Potter needed him. What tosh. There were plenty of his old Hogwarts lackeys hanging around - it seemed that despite the events after the war, remarkably few of their year managed to get out of the country (except Pansy, but Draco didn’t like reminding himself that she wasn’t around anymore). To illustrate how little he thought of this notion, Draco sniffed disparagingly and pretended to investigate his cuticles.
It was Potter’s next words that made him freeze.
Draco was used to that sentence. When those laughable Ministry trials rolled out after the war, thugs like Potter and his ilk enjoyed dropping by the Manor unannounced. On Ministry orders, they’d say, chewing Droobles like cows, we’ve to search the premises. Time and again, the same image: Draco and Narcissa, standing stiffly in the entrance hall, angled toward each other; Lucius, nearly comatose in anger, staring in mute fury at the enormous painting of his own father, Abraxas, who peered down his long nose at the half-bloods and muggleborns traipsing across the authentic Persian rug, lugging heirlooms and artefacts, dropping the silver on the flagstones, tripping on the stairs. It was on Ministry orders that had Draco rounded up ever few years and brought into the black tiled interrogation rooms of the Department of Mysteries or even the Auror Office, sitting straight-backed as various Ministry dregs tried to pry non-existent “information” out of him. The first few times he fed the funny stories about Pansy in France; as the years wore on, he allowed silence to descend gravely upon him like a shroud.
Ministry orders. Draco should have that tattooed somewhere. Maybe on his arse.
“How typical of an Auror to resort to threats,” Draco remarked, the words so crisp and icy they snapped on his tongue. “It is indeed reassuring that the DMLE has not changed under your management. How revolutionary of you.”
He turned on his heel and went behind his desk, gathering his traveling cloak and sweeping it around his shoulders in a single motion. Draco’s hands did not tremble on the fastenings. He only felt the cold, dull anger pound in his jugular, his chest. The world was distant. He felt himself slip behind that opaque wall that had protected him in those tender, frightening months of 1998. Staring blankly at walls as Nagini slithered heavily across the floor. The Dark Lord’s patronising laugh. Ministry orders.
Draco pulled out his wand and extinguished the candles, plunging the office into semi-darkness. Twilight pressed against the windows: a sliver of moon was glimpsed behind slow-moving clouds. And below that, curling out of the Forest like tentacles from the deep, the endless fog.
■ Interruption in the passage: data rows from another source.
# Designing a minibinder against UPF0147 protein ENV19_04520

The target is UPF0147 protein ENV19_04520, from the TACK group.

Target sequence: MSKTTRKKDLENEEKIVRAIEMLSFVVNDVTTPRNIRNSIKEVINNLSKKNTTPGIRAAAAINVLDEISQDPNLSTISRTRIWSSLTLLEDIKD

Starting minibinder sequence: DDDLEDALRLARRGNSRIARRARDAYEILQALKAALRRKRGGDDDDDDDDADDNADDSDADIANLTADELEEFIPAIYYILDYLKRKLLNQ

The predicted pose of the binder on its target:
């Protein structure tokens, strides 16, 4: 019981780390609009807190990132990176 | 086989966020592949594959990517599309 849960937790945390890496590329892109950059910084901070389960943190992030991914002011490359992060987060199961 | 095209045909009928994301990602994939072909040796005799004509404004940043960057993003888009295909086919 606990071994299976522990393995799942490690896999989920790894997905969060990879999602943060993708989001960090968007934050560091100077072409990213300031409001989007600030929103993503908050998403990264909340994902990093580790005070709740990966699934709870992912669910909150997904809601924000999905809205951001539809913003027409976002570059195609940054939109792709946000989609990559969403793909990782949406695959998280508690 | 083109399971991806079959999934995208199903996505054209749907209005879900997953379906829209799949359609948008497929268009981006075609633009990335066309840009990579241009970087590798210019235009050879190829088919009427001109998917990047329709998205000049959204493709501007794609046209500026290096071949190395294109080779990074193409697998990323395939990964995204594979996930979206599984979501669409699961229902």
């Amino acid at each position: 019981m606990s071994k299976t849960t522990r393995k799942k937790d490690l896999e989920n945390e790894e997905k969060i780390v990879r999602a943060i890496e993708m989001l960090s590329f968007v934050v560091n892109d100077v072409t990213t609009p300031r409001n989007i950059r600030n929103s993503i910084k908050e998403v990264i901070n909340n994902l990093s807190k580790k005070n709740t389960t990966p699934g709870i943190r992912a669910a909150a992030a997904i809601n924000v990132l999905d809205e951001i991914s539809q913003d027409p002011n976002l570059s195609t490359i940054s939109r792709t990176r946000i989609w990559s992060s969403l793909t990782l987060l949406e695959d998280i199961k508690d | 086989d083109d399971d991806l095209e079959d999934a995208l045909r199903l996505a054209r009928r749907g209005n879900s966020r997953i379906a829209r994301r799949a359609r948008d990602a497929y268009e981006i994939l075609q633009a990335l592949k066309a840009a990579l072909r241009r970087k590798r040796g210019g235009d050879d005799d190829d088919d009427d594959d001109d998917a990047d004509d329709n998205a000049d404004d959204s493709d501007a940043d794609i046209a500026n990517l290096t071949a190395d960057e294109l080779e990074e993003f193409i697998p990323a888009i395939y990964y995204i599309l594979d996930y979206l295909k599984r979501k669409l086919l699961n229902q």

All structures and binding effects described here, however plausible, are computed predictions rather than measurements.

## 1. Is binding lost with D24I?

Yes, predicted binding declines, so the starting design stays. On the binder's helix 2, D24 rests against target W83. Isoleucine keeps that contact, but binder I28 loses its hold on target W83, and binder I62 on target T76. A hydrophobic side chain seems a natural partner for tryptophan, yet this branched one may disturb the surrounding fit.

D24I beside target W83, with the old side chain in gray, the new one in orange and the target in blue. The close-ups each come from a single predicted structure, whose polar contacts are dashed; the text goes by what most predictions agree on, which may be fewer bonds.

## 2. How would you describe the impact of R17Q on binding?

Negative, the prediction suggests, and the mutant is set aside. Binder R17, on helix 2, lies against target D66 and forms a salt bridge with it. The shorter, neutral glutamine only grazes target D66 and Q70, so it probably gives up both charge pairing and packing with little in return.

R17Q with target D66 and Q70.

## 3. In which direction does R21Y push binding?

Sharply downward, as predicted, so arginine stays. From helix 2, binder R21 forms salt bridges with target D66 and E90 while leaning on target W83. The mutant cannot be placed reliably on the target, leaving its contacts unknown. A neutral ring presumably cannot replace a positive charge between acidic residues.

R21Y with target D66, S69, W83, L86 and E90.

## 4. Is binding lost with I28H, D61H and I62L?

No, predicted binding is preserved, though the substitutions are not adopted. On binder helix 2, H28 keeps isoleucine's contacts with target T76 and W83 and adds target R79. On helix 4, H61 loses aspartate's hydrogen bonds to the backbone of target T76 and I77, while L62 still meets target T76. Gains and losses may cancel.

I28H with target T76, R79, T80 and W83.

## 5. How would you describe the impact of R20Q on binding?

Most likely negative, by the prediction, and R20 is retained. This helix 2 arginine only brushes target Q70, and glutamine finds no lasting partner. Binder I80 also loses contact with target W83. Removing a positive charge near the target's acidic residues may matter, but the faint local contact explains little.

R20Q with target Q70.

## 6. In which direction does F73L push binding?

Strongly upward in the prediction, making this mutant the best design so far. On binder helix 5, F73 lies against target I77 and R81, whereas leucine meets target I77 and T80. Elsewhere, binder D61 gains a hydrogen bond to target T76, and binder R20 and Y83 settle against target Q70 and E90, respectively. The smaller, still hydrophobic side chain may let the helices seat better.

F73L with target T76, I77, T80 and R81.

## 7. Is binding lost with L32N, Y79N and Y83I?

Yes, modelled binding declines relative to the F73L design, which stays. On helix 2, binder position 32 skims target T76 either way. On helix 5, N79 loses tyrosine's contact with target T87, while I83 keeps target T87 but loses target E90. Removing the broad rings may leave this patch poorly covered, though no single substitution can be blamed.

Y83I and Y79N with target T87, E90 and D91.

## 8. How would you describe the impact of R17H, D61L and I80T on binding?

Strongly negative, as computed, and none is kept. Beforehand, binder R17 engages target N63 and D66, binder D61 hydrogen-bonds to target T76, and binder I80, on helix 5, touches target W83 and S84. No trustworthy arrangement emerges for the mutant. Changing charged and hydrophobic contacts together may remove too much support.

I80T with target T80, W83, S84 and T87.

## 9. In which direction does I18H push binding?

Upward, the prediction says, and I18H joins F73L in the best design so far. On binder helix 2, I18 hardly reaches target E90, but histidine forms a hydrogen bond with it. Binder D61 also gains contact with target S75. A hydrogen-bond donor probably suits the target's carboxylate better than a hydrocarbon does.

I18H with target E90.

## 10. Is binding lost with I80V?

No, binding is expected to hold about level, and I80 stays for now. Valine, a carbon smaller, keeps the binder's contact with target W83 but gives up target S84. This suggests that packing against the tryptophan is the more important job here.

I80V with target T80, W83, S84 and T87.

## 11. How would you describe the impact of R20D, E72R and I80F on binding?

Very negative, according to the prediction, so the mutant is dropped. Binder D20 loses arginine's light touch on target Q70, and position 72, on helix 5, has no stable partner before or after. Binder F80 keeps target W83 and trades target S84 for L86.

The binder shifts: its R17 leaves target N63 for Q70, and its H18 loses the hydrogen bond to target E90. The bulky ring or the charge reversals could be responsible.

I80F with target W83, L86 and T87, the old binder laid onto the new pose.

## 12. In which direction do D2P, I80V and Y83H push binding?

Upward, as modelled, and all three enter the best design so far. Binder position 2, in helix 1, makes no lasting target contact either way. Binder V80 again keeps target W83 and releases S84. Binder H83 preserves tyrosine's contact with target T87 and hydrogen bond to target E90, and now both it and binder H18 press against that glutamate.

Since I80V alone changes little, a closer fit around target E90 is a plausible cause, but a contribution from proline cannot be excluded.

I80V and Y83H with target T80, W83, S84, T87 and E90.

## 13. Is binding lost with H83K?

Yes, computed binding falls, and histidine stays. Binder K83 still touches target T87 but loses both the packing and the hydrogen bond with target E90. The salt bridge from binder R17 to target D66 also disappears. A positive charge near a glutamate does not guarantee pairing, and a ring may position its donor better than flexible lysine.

He did not look at Potter. “Follow me.”
The words make Draco bristle, as Harry assumed they would. This isn’t the first time his family has been under Ministry eye like this - it’s not even the first time Harry himself had done the orders. It’s the truth, after all. Hermione had told him to come here herself - and she’s the Minister of Magic. The biggest title there was in this world, from a political stance. Harry might’ve come on his own anyway... but he now could claim Ministry orders without lying.
Malfoy, however, doesn’t seem thrilled with the notion. No surprise there. He’s icy in his reply, which might’ve phased Harry a long time ago. Caused anger to rise in him because this is Draco Malfoy. Now, however, he hardly blinks. Most people aren’t exactly nice to Aurors whenever they come around questioning - Harry’s grown used to the tone Draco’s using with him. Not to mention, despite everything, Malfoy has kept out of the public eye for years. There have been such few call-ins about dark magic or suspicious activity surrounding Malfoy Manor lately that Harry is hardly worried about the former Death Eater.
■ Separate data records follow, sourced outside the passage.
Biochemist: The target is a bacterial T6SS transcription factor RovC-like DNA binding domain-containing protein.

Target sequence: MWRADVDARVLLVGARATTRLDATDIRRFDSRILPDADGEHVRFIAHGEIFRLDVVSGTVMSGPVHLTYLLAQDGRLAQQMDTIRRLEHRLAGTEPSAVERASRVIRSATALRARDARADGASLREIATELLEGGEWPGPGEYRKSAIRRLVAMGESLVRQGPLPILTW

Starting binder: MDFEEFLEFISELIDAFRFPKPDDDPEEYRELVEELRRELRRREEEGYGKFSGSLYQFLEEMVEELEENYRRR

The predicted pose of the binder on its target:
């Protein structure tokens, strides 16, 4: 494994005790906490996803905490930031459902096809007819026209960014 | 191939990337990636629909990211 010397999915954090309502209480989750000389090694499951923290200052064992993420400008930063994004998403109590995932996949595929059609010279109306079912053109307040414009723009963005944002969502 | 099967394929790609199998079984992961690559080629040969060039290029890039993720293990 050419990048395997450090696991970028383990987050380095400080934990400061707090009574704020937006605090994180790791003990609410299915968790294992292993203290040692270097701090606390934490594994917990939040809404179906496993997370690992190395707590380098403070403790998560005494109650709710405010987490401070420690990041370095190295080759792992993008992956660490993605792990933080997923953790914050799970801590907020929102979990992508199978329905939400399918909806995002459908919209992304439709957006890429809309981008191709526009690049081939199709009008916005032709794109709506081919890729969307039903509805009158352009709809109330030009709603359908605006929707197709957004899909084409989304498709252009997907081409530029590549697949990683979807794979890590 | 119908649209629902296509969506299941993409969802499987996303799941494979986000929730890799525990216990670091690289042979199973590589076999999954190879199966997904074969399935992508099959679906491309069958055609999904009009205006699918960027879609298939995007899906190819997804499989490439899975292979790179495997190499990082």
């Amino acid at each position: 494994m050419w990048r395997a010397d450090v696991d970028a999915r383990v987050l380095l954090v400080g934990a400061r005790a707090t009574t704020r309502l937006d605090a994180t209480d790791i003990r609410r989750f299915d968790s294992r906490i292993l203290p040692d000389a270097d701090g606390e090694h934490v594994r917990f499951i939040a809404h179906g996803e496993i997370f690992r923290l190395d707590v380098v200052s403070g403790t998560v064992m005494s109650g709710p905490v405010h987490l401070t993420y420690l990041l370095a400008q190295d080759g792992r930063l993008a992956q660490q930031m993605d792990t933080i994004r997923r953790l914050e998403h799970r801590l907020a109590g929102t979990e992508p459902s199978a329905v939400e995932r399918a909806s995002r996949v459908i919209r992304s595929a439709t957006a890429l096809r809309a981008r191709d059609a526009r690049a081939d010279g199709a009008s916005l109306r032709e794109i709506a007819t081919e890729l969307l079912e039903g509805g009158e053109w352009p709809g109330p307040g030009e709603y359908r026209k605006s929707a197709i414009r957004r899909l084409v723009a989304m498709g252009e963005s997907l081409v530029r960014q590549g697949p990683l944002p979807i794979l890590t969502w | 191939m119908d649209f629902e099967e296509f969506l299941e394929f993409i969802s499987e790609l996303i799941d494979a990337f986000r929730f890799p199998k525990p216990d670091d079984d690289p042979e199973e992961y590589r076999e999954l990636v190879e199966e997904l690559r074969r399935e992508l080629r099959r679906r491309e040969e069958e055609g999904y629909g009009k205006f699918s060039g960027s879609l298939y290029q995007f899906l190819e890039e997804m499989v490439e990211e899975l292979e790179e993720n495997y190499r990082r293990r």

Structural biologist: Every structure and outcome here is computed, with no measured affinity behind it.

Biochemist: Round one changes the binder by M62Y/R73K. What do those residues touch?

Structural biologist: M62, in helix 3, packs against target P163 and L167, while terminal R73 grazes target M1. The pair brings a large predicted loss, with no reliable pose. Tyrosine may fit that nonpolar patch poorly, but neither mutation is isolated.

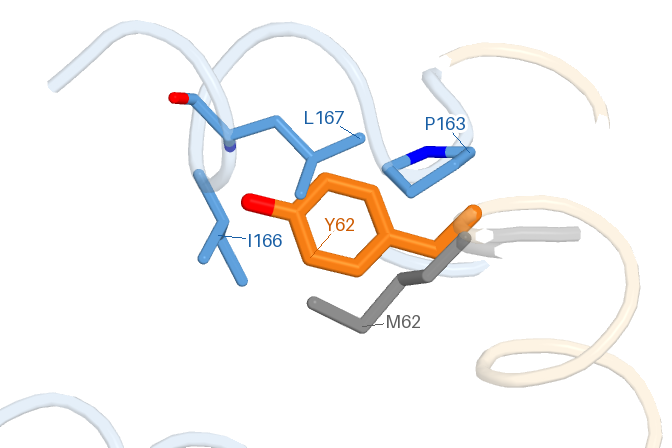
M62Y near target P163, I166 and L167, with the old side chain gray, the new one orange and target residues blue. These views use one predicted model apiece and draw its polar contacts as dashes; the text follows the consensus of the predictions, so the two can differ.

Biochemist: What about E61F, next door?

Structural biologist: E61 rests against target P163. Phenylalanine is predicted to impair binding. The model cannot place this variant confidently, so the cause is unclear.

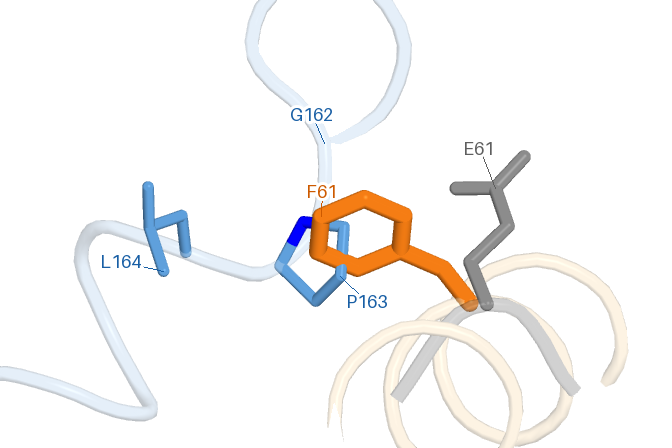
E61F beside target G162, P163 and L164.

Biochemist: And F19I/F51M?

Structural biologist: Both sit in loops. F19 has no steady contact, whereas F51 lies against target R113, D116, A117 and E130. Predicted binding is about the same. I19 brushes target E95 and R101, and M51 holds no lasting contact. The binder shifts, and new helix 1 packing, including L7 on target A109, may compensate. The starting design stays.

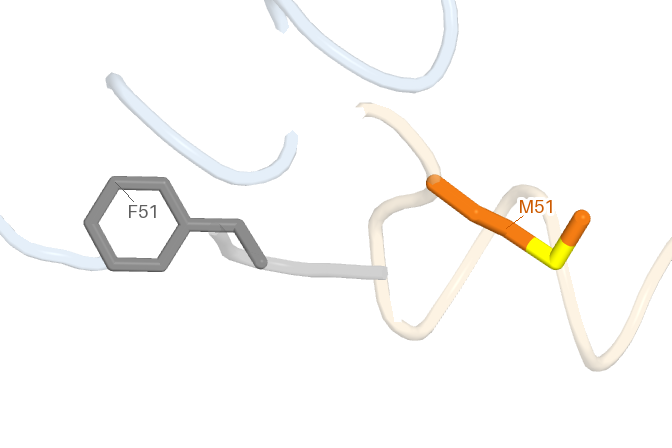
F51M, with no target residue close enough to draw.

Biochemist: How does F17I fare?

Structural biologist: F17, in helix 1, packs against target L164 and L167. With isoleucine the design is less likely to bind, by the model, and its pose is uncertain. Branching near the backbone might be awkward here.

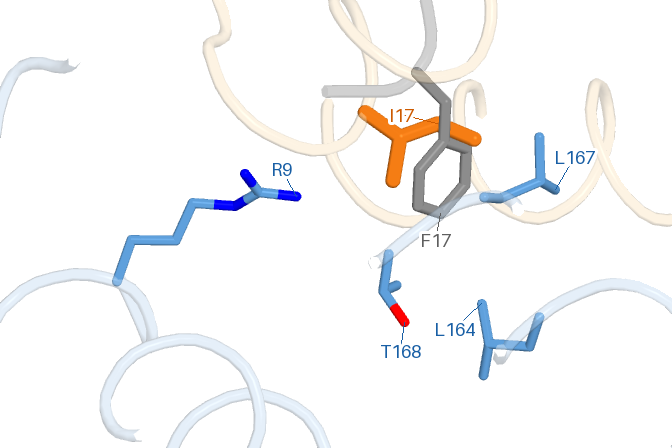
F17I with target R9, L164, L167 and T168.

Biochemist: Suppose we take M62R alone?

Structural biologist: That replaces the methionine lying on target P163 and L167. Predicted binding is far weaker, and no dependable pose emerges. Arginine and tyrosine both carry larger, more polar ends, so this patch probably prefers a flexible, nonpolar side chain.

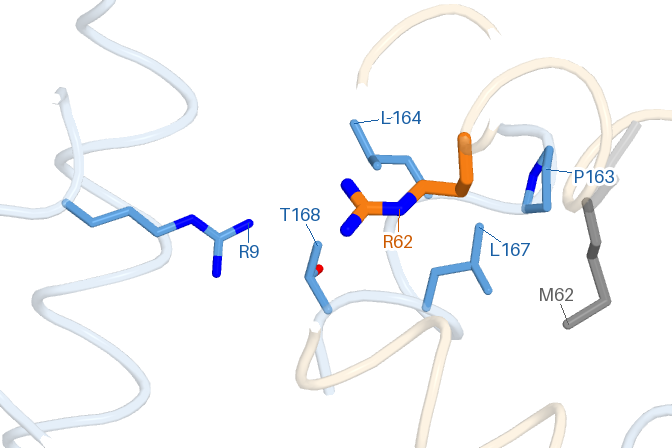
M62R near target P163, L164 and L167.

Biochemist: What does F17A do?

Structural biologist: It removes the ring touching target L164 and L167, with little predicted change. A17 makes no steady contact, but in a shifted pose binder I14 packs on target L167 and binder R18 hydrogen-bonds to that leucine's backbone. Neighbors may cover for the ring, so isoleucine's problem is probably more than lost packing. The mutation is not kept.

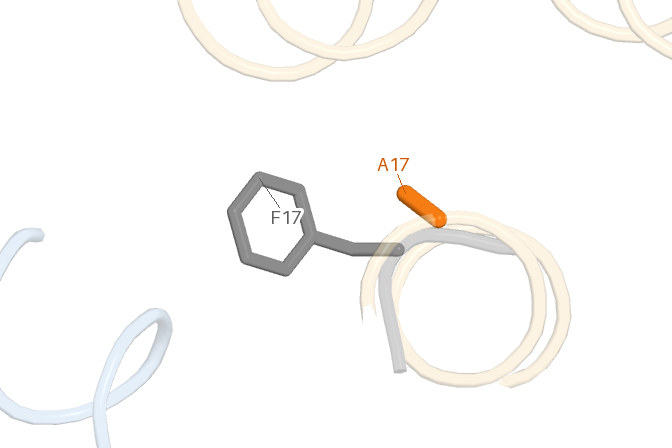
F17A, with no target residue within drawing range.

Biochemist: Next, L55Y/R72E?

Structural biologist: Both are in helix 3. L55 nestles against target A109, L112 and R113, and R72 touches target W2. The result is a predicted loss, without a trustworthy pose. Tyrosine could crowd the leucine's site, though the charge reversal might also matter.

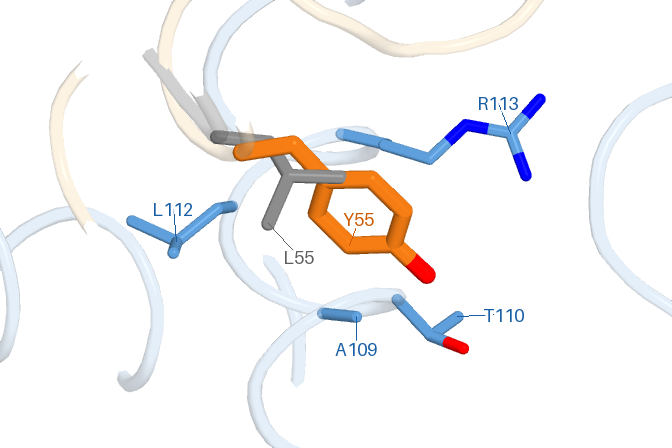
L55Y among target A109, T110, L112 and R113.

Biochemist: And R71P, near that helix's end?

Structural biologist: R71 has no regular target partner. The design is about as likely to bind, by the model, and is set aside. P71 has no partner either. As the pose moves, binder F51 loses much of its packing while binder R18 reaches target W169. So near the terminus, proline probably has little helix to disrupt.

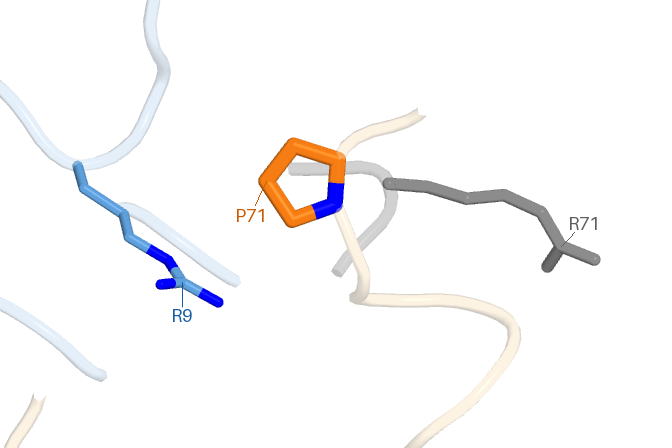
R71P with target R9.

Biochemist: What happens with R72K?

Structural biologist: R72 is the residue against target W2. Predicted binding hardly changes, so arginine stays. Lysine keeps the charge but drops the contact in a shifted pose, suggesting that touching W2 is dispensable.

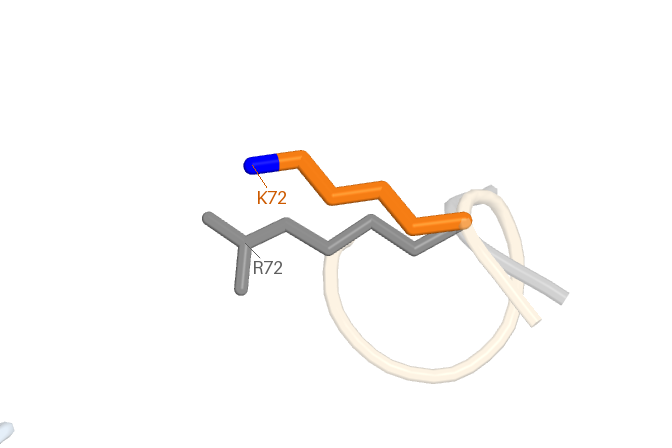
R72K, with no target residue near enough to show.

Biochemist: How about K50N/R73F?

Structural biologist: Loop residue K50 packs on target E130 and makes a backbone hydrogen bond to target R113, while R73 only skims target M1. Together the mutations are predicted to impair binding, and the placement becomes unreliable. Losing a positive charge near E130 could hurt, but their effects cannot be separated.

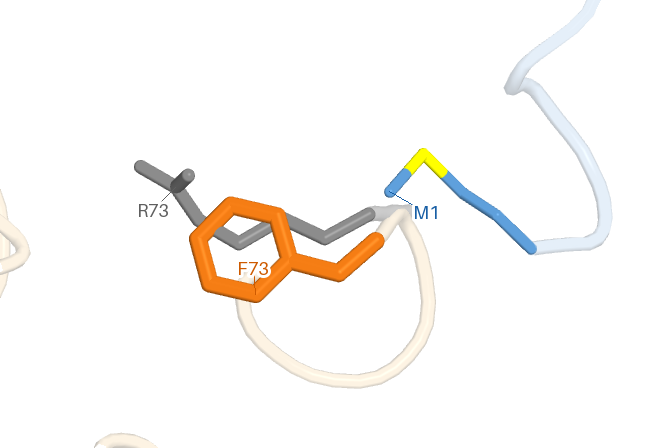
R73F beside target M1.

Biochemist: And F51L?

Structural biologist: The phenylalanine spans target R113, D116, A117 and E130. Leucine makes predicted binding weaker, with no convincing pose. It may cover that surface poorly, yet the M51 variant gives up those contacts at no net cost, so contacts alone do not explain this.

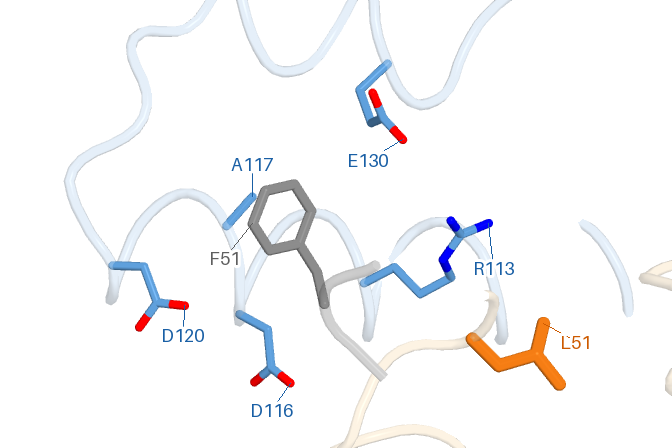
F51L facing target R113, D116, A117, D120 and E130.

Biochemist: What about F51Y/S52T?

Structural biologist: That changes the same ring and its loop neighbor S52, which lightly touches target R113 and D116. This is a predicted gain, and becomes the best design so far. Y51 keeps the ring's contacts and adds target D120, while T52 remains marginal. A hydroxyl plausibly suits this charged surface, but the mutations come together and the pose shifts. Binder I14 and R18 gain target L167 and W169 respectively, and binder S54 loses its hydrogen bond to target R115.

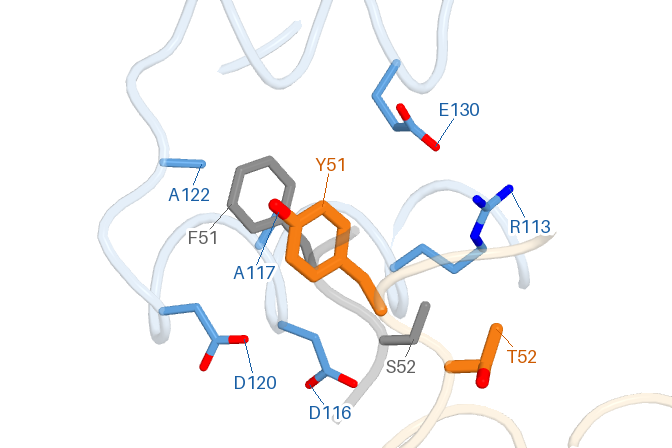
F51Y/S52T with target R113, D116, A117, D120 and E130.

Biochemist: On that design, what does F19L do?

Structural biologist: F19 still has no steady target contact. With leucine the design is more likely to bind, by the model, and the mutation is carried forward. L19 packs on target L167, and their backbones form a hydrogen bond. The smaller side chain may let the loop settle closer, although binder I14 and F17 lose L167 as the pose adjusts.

He’s got bigger dark wizards to chase.
“It’s not a threat when it’s the truth,” Harry tells Draco breezily. In fact, Harry does want Draco, specifically. If there are dark magic remnants down by the forest, Harry needs someone who wouldn’t go running scared.
For a moment, Harry thinks that maybe Draco is denying him and that this will be harder than it seemed. However, the other man just grabs his cloak and Harry does what’s asked of him - he follows. One step behind Draco, though nearly next to him, they walk in near silence. Very few students are out this late - one of the reasons Harry had chosen this time - but the couple that notice him stare. At the scar - or the Auror robes - Harry isn’t sure. They might not even know who he is. It’s better that way, in fact. A world where the war is so far away from the world that these children weren’t even born yet. If he weren’t working, Harry might’ve smiled at the thought.
When he and Draco reach the Entrance Hall, Harry gives the other a glance. “What do you know about the fog?” he asks him. “Is it littered with magic? Dark?